The CSS Clip-Path Generator lets you create complex CSS clip-path shapes visually with an interactive live preview. Choose from 10 preset shapes - including circles, ellipses, polygons, stars, and arrows - adjust parameters with sliders, and copy the ready-to-paste CSS property instantly. It eliminates the need to calculate polygon coordinates by hand.
The CSS clip-path property clips (hides) parts of an element, displaying only the region defined by a geometric shape. Shapes can be defined as basic shapes (circle(), ellipse(), polygon()), SVG paths, or element references. Everything outside the clipping region becomes invisible. Unlike border-radius which only rounds corners, clip-path can create any arbitrary shape including triangles, hexagons, stars, and complex polygons. The clipped area is not interactive - mouse events outside the visible shape are ignored.
Select a shape from the buttons above (Circle, Triangle, Diamond, Hexagon, etc.), adjust the sliders to customise the shape, and the CSS property is generated and updated live in the output panel. Click Copy to get the ready-to-paste CSS. Polygon shapes use percentage coordinates so they scale correctly with the element's dimensions - for example clip-path: polygon(50% 0%, 0% 100%, 100% 100%) creates a triangle that fits any size element.
Yes - clip-path is fully animatable with CSS transitions and animations, but only between shapes of the same type and same number of points. To animate a circle expanding from nothing: start with clip-path: circle(0% at center) and transition to clip-path: circle(75% at center). For polygon transitions, both the start and end must have the same number of vertices - so you can morph between a triangle and a star by ensuring both polygons have the same point count. GPU-accelerated and performant, it's one of the best properties for scroll-triggered reveal animations.

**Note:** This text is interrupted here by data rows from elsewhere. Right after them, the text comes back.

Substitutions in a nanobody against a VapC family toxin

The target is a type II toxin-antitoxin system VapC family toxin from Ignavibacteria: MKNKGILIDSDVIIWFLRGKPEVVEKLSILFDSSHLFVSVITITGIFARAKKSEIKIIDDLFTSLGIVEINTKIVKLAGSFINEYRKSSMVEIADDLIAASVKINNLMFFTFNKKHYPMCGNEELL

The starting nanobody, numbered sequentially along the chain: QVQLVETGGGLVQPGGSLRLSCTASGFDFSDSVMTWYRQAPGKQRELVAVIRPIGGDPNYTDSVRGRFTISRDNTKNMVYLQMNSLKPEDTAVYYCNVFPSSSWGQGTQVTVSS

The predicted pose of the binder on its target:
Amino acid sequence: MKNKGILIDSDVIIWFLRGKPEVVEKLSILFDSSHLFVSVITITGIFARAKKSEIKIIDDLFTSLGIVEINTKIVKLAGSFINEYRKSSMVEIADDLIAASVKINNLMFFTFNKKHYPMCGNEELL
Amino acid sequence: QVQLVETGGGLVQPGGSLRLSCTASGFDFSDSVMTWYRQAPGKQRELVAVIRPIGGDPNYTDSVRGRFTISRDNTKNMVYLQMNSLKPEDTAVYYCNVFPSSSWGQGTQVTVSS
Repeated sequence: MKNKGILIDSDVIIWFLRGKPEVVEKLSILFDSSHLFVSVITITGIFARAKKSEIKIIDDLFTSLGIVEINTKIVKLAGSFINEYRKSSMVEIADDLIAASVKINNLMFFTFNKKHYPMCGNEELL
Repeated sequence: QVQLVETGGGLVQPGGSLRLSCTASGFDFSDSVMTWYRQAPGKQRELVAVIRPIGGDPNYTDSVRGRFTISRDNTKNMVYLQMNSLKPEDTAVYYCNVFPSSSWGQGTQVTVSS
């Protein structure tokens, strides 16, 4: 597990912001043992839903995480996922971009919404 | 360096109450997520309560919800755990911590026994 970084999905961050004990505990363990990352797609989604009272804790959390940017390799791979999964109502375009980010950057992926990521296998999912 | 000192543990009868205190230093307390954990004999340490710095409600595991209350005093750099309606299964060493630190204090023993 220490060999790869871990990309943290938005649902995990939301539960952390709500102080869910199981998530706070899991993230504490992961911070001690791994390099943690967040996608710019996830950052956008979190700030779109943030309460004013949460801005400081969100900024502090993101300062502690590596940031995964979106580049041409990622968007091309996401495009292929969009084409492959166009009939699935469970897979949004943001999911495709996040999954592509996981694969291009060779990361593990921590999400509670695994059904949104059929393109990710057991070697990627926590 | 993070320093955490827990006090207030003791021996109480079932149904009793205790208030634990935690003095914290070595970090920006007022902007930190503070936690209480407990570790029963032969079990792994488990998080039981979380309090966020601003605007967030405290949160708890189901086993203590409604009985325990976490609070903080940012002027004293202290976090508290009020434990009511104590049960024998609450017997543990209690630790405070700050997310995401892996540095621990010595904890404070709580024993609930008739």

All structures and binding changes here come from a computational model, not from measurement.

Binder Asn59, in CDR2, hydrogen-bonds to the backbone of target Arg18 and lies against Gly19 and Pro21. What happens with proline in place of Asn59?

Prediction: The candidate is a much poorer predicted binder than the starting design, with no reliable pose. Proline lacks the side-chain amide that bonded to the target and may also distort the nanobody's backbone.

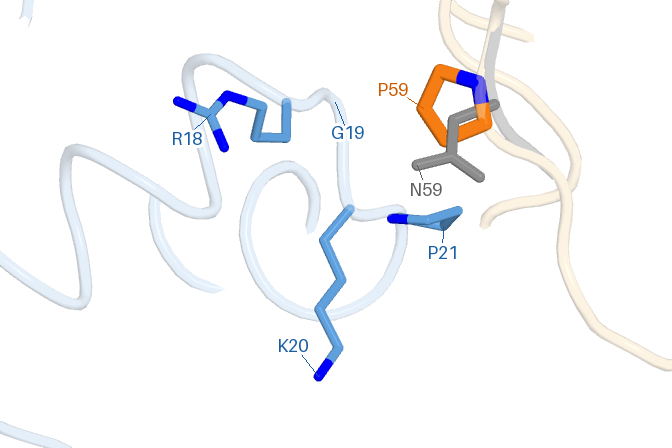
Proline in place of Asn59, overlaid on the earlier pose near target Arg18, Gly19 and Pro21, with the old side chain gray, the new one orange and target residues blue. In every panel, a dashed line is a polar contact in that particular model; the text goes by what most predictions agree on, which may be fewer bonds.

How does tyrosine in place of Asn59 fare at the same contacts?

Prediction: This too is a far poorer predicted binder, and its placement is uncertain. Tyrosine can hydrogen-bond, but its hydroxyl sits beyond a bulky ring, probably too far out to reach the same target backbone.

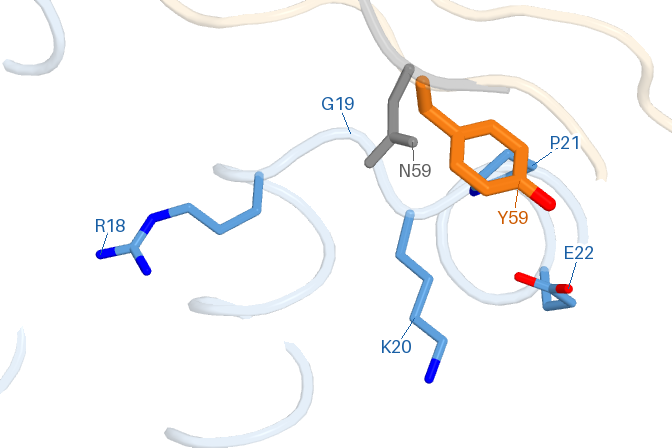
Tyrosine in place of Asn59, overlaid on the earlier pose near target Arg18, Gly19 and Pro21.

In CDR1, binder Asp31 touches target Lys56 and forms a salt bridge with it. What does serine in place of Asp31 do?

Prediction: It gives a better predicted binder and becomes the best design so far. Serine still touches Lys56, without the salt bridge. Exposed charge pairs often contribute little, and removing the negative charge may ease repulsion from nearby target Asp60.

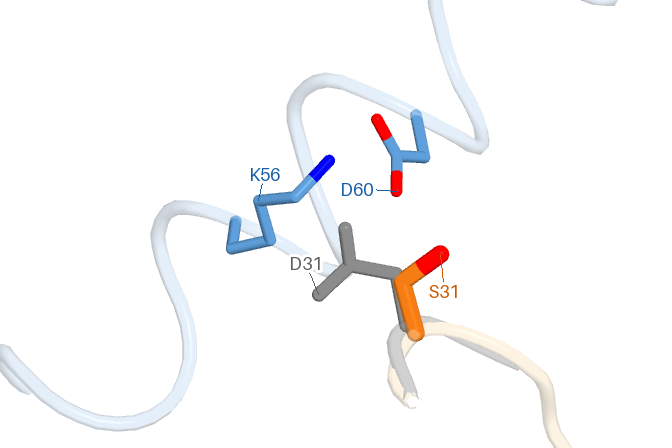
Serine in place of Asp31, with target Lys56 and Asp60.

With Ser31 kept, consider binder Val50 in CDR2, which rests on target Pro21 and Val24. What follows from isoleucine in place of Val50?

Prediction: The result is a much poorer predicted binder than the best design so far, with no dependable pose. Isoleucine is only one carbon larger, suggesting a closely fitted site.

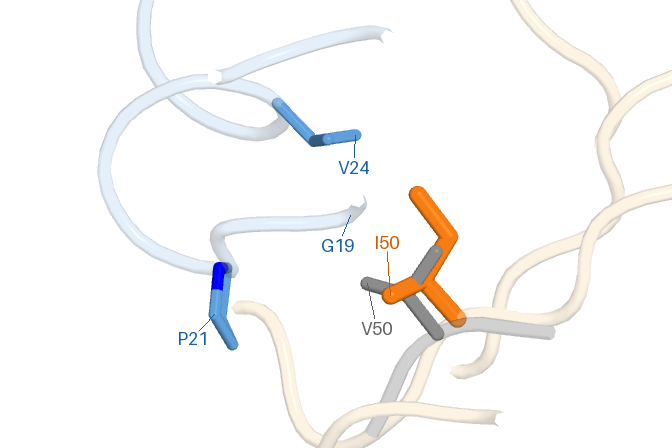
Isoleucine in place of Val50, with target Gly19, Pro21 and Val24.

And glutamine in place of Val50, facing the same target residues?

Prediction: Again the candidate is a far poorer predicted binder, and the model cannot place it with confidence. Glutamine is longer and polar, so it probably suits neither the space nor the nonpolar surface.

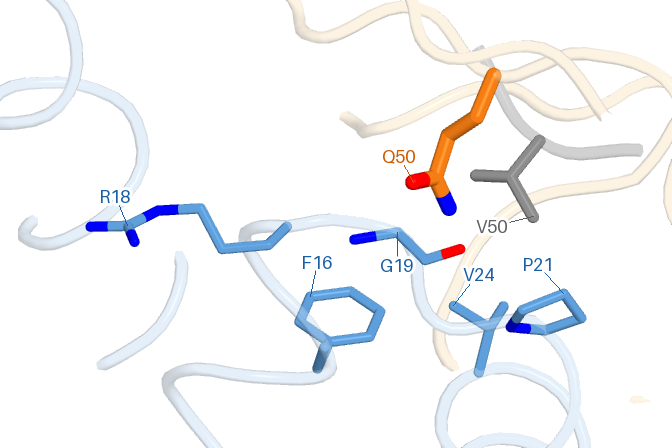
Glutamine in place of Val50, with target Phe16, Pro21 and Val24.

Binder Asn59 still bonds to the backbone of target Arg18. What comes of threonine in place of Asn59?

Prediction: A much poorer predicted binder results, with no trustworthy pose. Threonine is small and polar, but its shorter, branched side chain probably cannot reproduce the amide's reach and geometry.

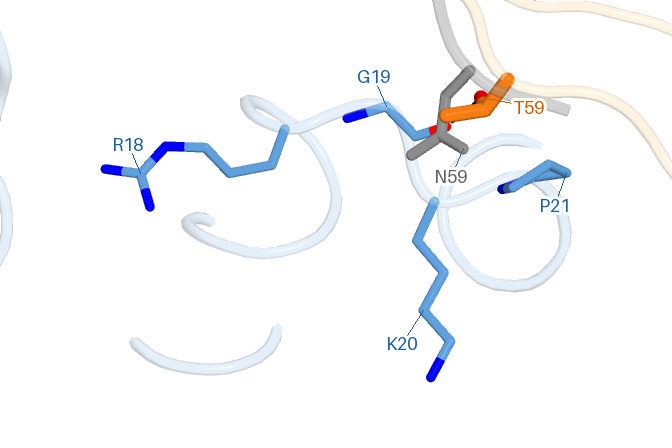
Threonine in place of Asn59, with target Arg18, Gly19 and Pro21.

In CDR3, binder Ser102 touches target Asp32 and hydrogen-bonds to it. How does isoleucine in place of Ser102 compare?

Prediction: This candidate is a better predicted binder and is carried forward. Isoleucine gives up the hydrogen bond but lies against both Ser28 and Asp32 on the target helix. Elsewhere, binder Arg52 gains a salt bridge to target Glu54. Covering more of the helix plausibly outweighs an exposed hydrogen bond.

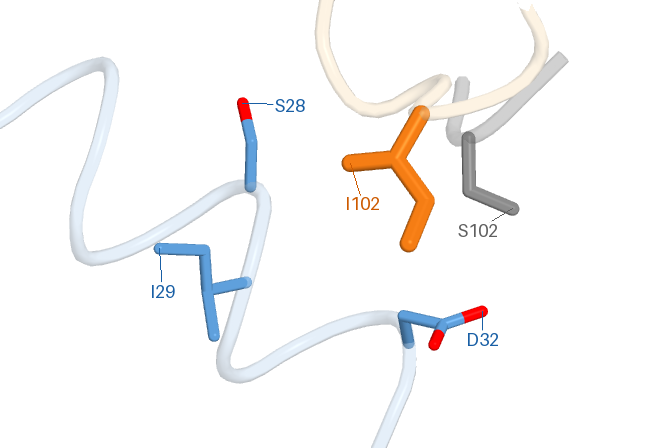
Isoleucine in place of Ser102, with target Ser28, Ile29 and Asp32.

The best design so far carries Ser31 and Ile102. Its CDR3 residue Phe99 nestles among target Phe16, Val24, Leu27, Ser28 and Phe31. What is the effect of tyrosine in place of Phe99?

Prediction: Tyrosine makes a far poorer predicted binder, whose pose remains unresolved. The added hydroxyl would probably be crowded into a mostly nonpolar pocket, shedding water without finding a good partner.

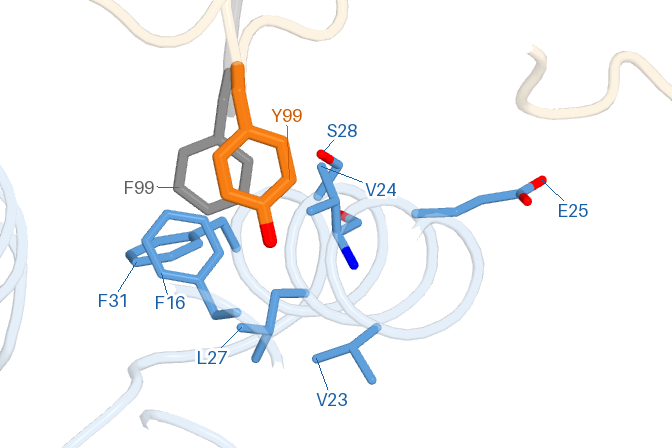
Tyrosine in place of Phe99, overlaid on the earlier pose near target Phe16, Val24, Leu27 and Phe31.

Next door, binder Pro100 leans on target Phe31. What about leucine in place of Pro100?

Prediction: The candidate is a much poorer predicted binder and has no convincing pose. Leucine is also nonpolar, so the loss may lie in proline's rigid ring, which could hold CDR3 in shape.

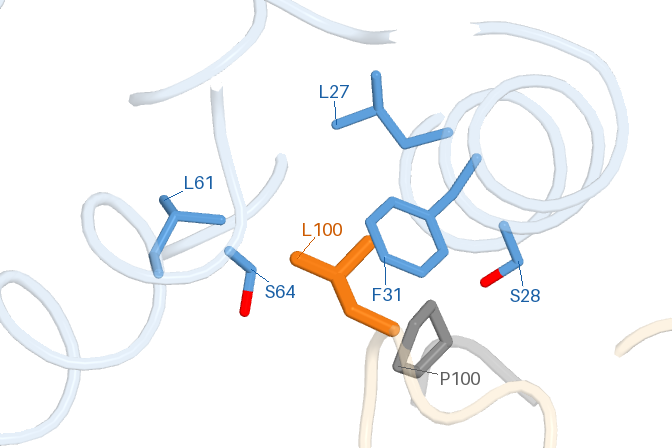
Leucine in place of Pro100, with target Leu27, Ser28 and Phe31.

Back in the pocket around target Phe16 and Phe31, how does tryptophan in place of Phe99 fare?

clip-path with basic shapes and polygon paths is supported in all modern browsers - Chrome, Firefox, Safari, and Edge - covering over 95% of global browser usage. Safari requires the -webkit-clip-path prefix for some shapes, but this has been mostly resolved in recent Safari versions. Internet Explorer 11 does not support clip-path at all; however, as IE11 has less than 0.5% global market share, it can safely be ignored for most projects. Always verify with a live preview before shipping.
clip-path defines a hard-edged clipping region - pixels are either fully visible or fully hidden. CSS masking (mask-image) uses an image or SVG element where pixel transparency controls the mask opacity, allowing soft edges, gradients, and partial transparency. For simple geometric shapes like circles, hexagons and polygons, clip-path is simpler and more performant. For complex image-based masks with soft edges, use mask-image with an SVG or PNG mask. Both properties are GPU-accelerated in modern browsers.